*Task description*: Repeat the span of the entries below that starts at the line with "Trial 1, S12K/R43I, was" and ends at the line with "R43I near target", nothing more. Skip the pictures.

(Collected data entries)
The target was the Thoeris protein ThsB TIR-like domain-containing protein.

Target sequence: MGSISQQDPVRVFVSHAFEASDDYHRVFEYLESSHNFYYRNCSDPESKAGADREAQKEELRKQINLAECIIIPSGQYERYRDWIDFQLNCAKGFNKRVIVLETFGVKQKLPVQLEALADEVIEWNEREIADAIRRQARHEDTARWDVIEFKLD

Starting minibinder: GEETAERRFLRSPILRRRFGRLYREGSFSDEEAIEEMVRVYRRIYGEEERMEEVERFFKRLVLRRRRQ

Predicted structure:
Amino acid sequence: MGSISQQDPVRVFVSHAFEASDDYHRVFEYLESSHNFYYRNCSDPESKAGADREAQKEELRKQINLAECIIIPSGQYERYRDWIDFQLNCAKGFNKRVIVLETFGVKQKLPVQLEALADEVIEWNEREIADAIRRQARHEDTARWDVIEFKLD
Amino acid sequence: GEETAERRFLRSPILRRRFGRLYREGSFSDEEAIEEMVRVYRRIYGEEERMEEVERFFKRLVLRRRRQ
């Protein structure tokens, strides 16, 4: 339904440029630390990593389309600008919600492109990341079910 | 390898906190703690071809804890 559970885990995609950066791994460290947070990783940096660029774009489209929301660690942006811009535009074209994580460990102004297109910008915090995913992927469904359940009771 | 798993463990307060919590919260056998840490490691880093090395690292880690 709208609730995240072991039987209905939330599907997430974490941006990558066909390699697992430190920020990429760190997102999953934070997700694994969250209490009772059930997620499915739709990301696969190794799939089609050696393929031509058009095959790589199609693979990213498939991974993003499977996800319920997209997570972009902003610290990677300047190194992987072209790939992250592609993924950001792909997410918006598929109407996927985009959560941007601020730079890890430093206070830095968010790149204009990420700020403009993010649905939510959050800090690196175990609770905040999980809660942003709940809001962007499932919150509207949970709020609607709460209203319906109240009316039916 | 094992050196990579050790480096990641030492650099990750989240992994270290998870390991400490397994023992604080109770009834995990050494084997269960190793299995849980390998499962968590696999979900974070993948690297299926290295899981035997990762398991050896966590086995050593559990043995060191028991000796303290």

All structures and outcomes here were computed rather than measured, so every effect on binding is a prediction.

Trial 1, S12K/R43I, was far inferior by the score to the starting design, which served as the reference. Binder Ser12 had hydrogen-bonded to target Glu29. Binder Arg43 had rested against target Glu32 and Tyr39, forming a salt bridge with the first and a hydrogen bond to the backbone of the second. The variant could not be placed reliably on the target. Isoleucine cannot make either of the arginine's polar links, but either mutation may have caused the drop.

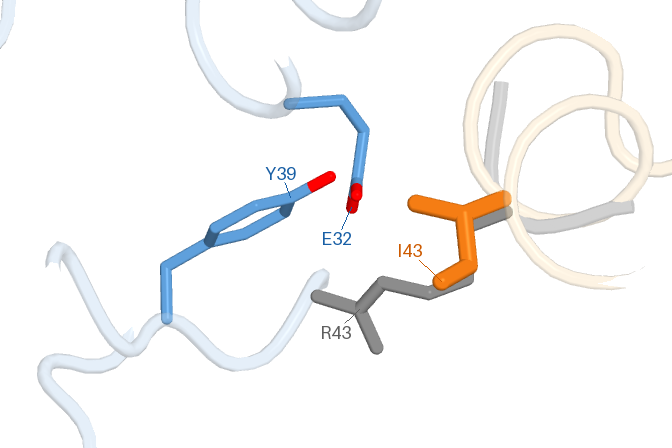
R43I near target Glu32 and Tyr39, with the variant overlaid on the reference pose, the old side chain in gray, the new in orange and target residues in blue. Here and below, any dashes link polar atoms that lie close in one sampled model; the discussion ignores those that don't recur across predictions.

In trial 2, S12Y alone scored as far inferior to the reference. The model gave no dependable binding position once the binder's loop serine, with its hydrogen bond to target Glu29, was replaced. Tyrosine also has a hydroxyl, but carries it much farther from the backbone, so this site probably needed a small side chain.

*Exercise output*:
Trial 1, S12K/R43I, was far inferior by the score to the starting design, which served as the reference. Binder Ser12 had hydrogen-bonded to target Glu29. Binder Arg43 had rested against target Glu32 and Tyr39, forming a salt bridge with the first and a hydrogen bond to the backbone of the second. The variant could not be placed reliably on the target. Isoleucine cannot make either of the arginine's polar links, but either mutation may have caused the drop.

R43I near target Glu32 and Tyr39, with the variant overlaid on the reference pose, the old side chain in gray, the new in orange and target residues in blue. Here and below, any dashes link polar atoms that lie close in one sampled model; the discussion ignores those that don't recur across predictions.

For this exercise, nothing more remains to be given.